The Sky-High Dining Stratification
This dual approach to onboard dining reveals the industry’s broader strategy: elevate the premium experience while making economy just tolerable enough that passengers don’t mutiny. Like a romantic partner who puts in just enough effort to avoid a breakup, airlines have calculated the precise minimum required for loyalty.

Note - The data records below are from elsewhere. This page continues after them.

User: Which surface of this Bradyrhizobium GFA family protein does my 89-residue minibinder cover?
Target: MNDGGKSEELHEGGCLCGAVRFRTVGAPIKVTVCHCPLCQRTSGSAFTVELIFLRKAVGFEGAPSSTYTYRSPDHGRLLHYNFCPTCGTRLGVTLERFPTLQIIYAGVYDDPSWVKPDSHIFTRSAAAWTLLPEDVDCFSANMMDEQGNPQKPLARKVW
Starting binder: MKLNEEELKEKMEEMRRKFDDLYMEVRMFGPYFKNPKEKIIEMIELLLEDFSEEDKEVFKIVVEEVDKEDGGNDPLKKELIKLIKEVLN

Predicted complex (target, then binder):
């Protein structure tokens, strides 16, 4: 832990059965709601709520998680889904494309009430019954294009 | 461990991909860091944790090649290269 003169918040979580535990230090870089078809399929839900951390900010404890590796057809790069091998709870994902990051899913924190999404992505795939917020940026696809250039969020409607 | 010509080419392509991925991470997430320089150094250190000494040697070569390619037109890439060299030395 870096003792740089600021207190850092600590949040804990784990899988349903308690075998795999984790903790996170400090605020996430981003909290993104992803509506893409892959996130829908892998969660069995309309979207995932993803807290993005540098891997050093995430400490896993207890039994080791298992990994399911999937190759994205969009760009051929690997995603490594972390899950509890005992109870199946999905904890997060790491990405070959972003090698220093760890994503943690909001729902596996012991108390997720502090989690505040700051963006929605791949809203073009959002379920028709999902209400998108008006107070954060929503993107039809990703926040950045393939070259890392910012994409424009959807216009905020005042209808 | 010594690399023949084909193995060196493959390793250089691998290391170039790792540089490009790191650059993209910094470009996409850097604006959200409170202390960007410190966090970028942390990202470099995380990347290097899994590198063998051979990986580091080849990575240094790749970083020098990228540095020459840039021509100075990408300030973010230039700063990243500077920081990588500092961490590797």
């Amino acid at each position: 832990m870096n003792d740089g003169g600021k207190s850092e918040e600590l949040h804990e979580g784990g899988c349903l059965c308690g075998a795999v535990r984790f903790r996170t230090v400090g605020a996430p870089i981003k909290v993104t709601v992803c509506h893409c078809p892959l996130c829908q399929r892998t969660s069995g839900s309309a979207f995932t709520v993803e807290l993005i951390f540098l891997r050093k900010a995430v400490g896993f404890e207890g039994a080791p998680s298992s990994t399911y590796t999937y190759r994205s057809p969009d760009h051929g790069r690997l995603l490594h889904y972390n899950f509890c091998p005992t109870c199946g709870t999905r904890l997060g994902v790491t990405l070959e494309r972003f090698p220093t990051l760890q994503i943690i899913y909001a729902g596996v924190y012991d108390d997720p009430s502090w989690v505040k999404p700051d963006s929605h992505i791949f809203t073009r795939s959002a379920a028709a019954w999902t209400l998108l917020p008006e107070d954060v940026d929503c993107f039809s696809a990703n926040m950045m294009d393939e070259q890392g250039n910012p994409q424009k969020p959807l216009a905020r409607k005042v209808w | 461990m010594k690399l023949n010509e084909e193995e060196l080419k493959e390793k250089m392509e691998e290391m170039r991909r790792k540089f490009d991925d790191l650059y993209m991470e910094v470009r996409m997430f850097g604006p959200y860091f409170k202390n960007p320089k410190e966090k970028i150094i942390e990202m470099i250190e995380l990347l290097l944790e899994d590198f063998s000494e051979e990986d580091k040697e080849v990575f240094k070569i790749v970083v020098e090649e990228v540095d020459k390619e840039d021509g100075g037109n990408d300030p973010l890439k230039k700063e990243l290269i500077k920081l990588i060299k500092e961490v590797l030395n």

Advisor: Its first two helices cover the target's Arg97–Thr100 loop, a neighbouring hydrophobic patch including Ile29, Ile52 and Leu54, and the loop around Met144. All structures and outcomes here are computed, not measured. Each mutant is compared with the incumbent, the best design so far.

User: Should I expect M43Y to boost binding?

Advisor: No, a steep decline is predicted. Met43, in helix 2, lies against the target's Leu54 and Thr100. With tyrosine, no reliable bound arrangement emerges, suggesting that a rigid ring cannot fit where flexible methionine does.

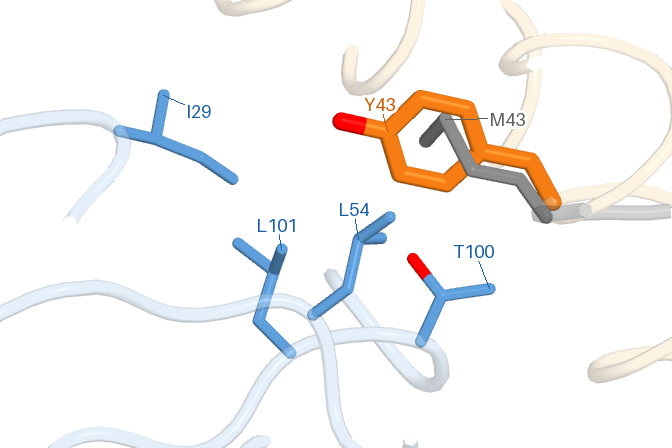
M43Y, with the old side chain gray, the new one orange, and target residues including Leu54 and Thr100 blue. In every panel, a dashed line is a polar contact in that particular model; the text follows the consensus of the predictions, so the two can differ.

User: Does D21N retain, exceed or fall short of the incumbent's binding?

Chef Jew’s official statement focuses on his excitement about “connecting my hometown of San Francisco with New York,” though his restaurant commands months-long reservation waits. The contrast between his fine dining creations in First Class and the grain bowl in Main Cabin couldn’t be starker.
Flying Divided
Alaska’s culinary program sits within a historical context worth examining. In the regulated era before 1978, Alaska Airlines competed primarily on service and food, not price. Even economy passengers received meals that wouldn’t look out of place in a decent restaurant, according to multiple historical accounts of aviation dining.
The deregulation revolution that followed prioritized cost-cutting efficiency over passenger experience, creating the class divide we now accept as normal. Hawaiian Airlines’ plan for a premium lounge at Honolulu International Airport—with Hawaiian-inspired design and shared access for Alaska Airlines passengers—highlights how exclusivity remains a selling point. Today’s airline meal announcements are just the latest chapter in that ongoing story.
For frequent flyers navigating this bifurcated system, Alaska’s refreshed menus offer modest comfort: those in front get cuisine that rivals fine dining on the ground, while those in back get… well, at least they remembered you exist. In today’s airline industry, that counts as a victory—albeit one served in a recyclable bowl rather than on fine china.